Last month, while taking a quick lunch-time walking break at work, I thought of a scenario for a short story mystery. Ideas just kept popping into my mind all day and, when I got home, I cranked out a first draft of the first "chapter". I passed it to my critique group and some friends and family over Christmas. Earlier today my mom called. "When do I get to read the next chapter?"

"I, uh, haven't written it yet."

"Well, get to it. I'm intrigued and want to read more."

But I'm in the middle of a project. A very long project but my interest is high and I'm trying to stay focused on it. But I want to know how that story will play out too. "What about us?" cry the files.

I just need a little more time.

4 comments:

Anonymous said...

Brian, I'm with you. I think of unwritten stories as ideas, bubbling away in little pots on the back of the stove. I've learned not to stress out about it, just crack the lid every once in awhile and give the idea a stir.

Sometimes I forget what's in the pot, and it's a pleasant surprise; and every once in awhile I lift the lid and BAM, the idea is ready to serve.

That's when I pick up the draft material and start to edit. If I try to do it too quickly, I have trouble with the ending. I've learned it's just not done yet.
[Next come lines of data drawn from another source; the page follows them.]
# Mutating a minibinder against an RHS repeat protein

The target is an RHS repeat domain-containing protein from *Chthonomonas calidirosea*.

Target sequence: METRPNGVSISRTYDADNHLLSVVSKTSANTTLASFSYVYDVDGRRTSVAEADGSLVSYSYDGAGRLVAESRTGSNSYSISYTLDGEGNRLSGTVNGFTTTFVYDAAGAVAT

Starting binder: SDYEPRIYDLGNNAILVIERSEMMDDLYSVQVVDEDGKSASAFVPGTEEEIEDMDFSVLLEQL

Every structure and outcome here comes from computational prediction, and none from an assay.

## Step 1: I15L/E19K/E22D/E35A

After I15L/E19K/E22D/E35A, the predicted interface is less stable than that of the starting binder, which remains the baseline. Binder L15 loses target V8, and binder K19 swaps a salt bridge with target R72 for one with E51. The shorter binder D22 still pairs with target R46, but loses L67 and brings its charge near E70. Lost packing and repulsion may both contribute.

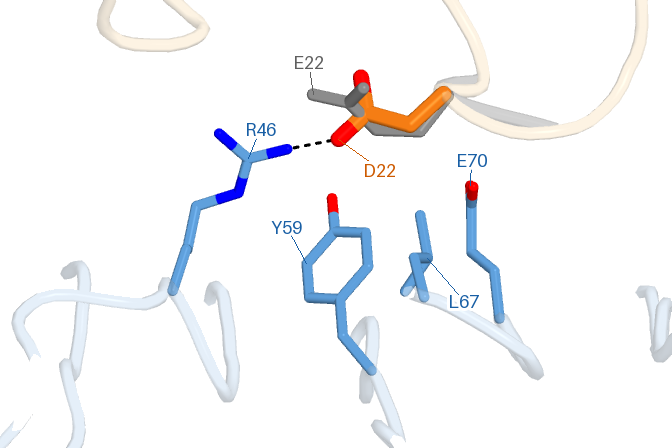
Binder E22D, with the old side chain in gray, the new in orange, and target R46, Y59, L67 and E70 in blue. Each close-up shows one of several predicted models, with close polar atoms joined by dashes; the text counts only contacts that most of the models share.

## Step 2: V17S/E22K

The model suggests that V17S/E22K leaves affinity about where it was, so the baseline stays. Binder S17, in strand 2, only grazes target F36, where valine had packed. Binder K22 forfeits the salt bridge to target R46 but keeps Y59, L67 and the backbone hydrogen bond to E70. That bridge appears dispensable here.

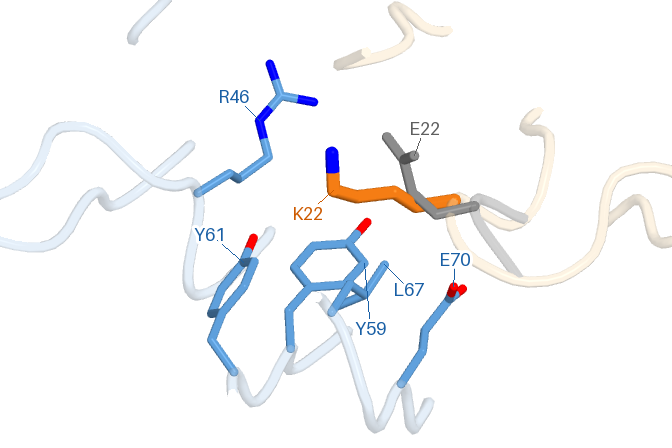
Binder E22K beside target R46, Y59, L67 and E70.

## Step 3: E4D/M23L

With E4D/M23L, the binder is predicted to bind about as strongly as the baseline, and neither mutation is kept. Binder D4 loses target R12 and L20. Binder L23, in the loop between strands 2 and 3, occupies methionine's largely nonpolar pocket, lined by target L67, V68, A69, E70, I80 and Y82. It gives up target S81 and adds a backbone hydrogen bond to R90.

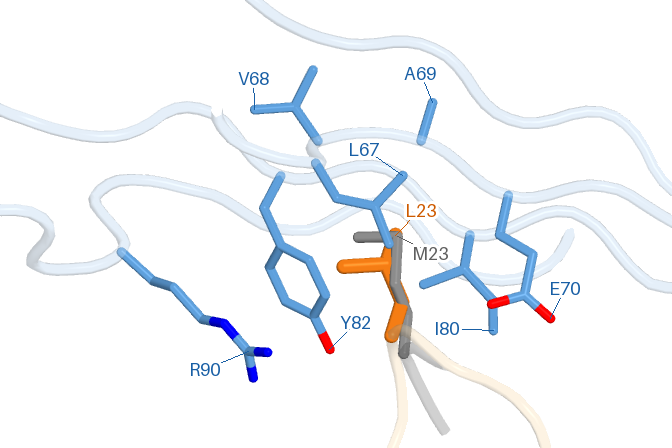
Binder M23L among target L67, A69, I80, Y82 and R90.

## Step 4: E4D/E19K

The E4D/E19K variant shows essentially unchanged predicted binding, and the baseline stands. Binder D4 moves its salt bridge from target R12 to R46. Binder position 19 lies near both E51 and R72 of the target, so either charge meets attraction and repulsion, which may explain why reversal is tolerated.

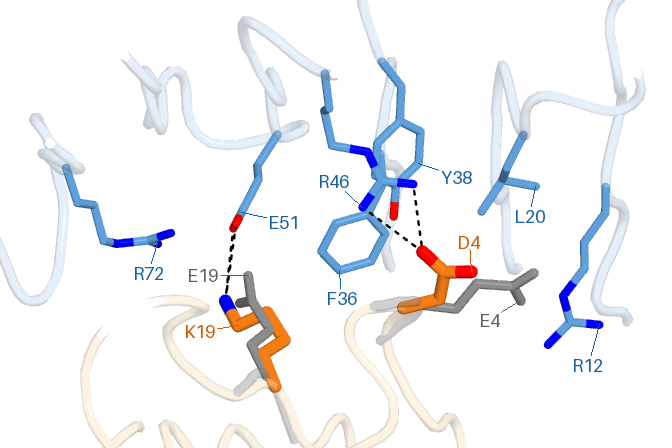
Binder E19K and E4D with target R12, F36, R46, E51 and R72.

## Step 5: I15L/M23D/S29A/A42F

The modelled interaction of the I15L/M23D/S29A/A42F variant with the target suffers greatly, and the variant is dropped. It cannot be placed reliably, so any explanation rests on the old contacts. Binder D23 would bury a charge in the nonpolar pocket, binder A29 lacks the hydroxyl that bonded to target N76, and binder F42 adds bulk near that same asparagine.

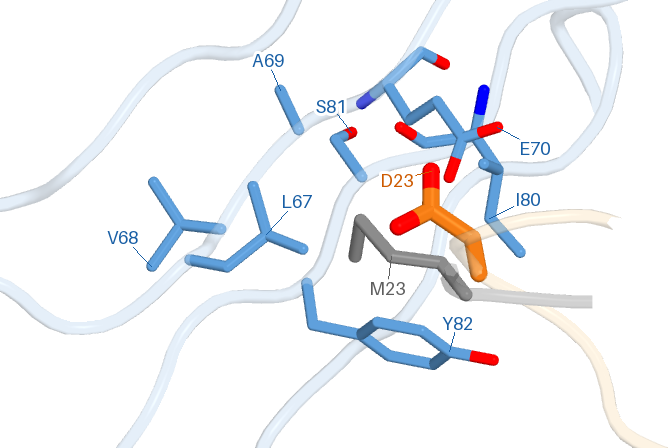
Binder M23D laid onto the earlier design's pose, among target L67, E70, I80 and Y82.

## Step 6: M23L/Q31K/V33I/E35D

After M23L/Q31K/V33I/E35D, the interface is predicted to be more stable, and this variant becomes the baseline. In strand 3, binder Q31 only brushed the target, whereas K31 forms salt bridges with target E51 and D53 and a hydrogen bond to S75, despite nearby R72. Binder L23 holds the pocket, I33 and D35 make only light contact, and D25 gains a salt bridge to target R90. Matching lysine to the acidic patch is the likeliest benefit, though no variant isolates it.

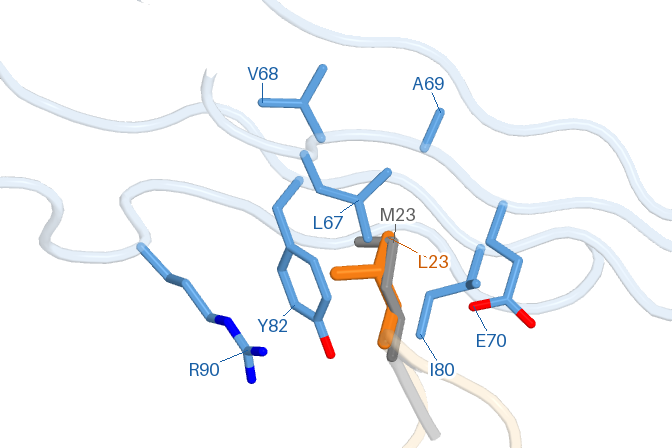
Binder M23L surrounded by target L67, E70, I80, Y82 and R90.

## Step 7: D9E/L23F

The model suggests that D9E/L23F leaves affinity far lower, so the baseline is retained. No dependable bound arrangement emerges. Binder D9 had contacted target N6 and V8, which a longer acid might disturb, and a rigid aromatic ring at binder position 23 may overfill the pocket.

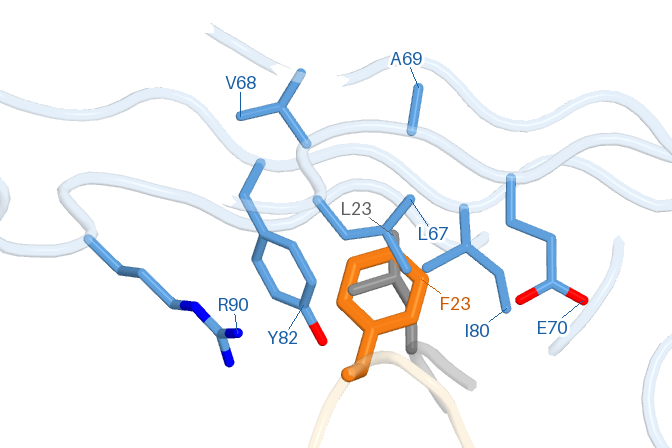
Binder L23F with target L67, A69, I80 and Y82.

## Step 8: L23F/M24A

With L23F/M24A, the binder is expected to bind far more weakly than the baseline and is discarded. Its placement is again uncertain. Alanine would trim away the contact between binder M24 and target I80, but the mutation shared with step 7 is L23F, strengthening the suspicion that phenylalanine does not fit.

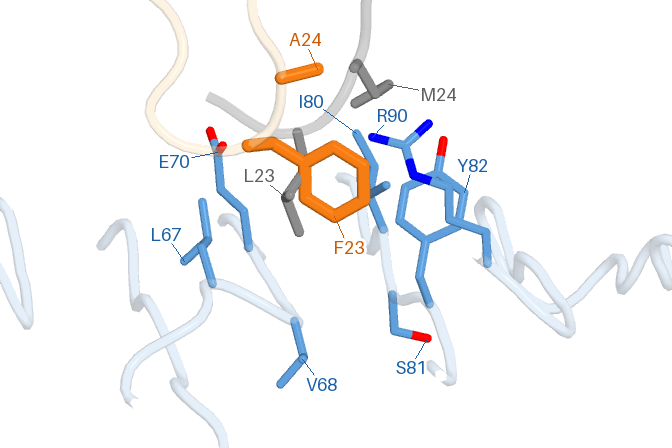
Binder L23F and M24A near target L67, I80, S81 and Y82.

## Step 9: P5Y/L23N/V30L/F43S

I haven't had any stories trying to use guilt on me, though...

Anonymous said...

I'm right there with you too, Brian. So many ideas, so little time. And lots and lots of guilt. Or maybe not guilt exactly. I think it's more frustration on my part. I WANT to write all the ideas, get all these people with their demands and their stories out of my head. But I can't, there's just not enough hours in the day to write everything, and it's horribly frustrating.

Anonymous said...

Yeah, Brian, I know how you feel. I get so many ideas I don't even bother to write most of them down, in (probably misplaced) reliance on an assumption that as long as they're still in my mind somewhere, they will recur. I really wish I had your organizational skills. Files, even! If I put anything down at all, it's usually just a few words scrawled on whatever paper happens to be at hand. My short story "Night of the Squirrels" grew out of a cryptic note, "squirrels," that I wrote on a piece of scrap paper at a stop light and lost in my car for a few years. But when I found that srap of paper, I not only remembered the story idea, I remembered the circumstances under which I'd written it -- at the stop light at 5th and Beechwood, while watching a squirrel scamper across a wire above the road. So my stories don't call to me from files, they just rattle around in my head like submerged otters who bob to the surface occasionally, wanting to play.

said...

Sounds like you got 'Da Vinci' problems.